Research Paper Title

Growth Mixture Modeling of Post-Combat Aggression: Application to Soldiers Deployed to Iraq.

Background

Prior research has found substantial heterogeneity in the course of key post-deployment outcomes, such as PTSD. The current paper employs growth mixture modeling to identify differential trajectories of change in the course of post-combat aggression.

Methods

A Brigade Combat Team completed surveys within 72 hours of return from an Iraq deployment, 4 months later, and at 12 months after return.

Results

Based on model fit indices, analyses yielded four latent aggression trajectories:

  • “Low-stable”;
  • “Delayed”;
  • “Recovery”; and
  • “Chronic”.

In addition, most individuals aligned with a “low-stable” trajectory indicative of minimal aggression in the first year following return from a combat deployment.

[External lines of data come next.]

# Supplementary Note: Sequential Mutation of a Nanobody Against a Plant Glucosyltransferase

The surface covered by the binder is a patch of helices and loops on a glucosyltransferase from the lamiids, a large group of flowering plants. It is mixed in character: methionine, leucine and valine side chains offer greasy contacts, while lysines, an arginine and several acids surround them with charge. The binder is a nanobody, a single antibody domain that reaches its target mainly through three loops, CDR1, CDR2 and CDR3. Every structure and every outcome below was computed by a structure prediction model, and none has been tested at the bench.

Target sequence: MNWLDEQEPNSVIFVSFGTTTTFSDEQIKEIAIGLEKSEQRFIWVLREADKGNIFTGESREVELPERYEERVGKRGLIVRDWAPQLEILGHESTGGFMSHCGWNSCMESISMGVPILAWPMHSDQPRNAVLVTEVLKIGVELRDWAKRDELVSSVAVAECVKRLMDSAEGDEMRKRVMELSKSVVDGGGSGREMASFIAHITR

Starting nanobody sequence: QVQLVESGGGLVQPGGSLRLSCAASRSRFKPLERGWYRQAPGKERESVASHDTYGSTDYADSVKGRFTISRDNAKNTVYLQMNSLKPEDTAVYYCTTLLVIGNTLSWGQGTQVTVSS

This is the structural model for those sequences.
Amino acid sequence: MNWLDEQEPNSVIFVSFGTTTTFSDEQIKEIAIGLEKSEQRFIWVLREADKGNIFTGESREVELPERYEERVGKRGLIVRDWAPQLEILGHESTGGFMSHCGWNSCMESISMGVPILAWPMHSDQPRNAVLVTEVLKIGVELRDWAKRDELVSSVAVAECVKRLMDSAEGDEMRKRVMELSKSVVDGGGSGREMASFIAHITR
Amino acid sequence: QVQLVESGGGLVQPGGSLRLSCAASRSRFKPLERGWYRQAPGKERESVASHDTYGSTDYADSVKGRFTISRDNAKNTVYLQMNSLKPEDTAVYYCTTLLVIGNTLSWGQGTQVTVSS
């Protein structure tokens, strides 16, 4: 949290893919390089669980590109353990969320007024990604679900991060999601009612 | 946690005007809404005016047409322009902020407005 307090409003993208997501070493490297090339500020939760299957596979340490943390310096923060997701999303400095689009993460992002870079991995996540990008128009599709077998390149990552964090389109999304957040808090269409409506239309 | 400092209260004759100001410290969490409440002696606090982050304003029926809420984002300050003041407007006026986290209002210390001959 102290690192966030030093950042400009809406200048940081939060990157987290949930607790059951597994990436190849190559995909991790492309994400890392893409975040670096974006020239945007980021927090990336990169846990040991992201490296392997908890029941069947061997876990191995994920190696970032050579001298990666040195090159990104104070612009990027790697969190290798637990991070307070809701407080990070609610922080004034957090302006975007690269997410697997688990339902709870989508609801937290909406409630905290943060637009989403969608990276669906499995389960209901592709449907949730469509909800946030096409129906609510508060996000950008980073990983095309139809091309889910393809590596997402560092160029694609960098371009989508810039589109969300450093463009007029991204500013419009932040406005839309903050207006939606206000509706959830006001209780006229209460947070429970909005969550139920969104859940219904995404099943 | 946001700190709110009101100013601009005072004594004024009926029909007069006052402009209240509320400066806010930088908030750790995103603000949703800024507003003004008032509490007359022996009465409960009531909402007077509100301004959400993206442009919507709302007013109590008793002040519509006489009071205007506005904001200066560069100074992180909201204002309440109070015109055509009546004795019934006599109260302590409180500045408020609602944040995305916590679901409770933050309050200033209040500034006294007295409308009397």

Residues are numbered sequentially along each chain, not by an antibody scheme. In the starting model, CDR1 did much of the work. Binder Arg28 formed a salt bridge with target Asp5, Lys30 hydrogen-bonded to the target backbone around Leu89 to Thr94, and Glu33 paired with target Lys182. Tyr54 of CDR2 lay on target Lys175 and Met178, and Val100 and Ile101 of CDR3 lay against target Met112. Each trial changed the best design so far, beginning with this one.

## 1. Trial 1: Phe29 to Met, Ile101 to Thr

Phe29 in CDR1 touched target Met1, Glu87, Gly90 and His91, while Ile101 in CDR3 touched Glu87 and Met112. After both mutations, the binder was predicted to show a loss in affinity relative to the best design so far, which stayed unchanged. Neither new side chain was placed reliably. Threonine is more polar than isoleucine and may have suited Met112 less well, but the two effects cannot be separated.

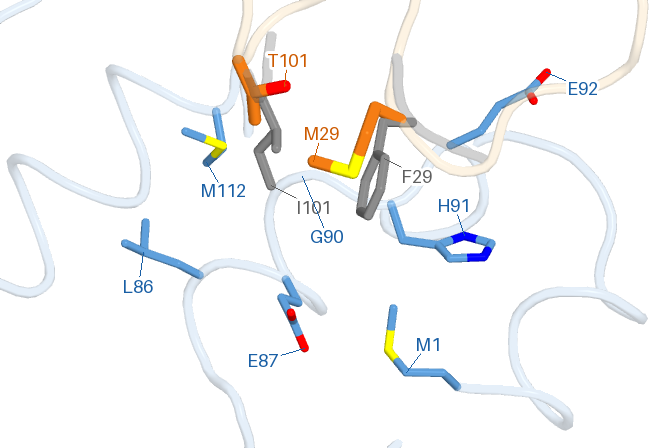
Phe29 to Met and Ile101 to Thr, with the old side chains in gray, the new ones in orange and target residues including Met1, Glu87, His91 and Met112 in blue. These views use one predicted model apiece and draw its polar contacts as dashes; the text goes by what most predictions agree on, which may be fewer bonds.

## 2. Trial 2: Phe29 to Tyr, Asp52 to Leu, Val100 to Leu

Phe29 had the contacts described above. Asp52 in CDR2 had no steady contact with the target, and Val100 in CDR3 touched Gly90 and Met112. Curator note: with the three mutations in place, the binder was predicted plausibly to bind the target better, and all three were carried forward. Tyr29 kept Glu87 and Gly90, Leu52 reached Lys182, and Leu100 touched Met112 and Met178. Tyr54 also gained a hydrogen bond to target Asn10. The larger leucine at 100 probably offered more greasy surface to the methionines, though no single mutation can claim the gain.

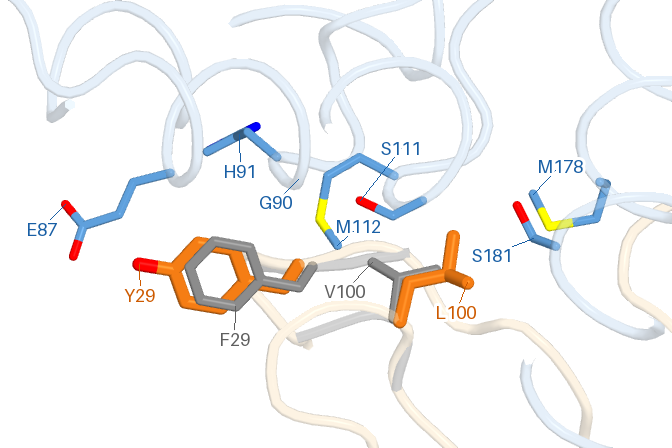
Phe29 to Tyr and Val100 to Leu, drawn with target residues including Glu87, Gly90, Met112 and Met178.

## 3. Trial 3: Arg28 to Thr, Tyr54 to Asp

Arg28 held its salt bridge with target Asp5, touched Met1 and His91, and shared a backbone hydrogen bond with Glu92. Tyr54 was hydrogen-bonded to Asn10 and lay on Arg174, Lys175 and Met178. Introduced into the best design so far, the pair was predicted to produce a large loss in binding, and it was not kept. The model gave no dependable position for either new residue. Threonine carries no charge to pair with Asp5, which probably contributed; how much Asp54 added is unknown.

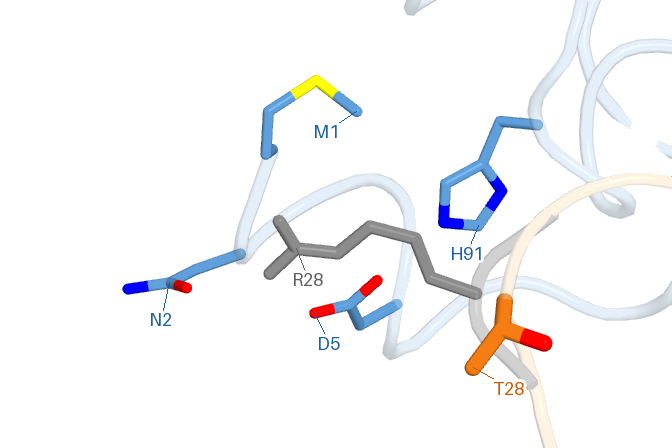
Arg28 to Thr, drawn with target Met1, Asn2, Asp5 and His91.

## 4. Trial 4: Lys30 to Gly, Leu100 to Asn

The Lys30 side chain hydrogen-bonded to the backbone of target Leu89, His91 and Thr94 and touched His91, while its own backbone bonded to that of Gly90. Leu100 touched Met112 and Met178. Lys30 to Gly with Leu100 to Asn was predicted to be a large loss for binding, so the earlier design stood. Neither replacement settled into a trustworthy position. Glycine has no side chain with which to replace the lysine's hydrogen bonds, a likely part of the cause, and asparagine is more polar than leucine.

A conditional model showed that lower posttraumatic stress and lower combat exposure characterised individuals aligned with the “low-stable” aggression trajectory relative to individuals aligned with “chronic” and “delayed” aggression trajectories.

Conclusions

Implications for targeted intervention and future research are discussed.

Reference

Cabrera, O.A., Adler, A.B. & Bliese, P.D. (2016) Growth Mixture Modeling of Post-Combat Aggression: Application to Soldiers Deployed to Iraq. Psychiatry Research. 2016 Oct 18;246:539-544. doi: 10.1016/j.psychres.2016.10.035. [Epub ahead of print].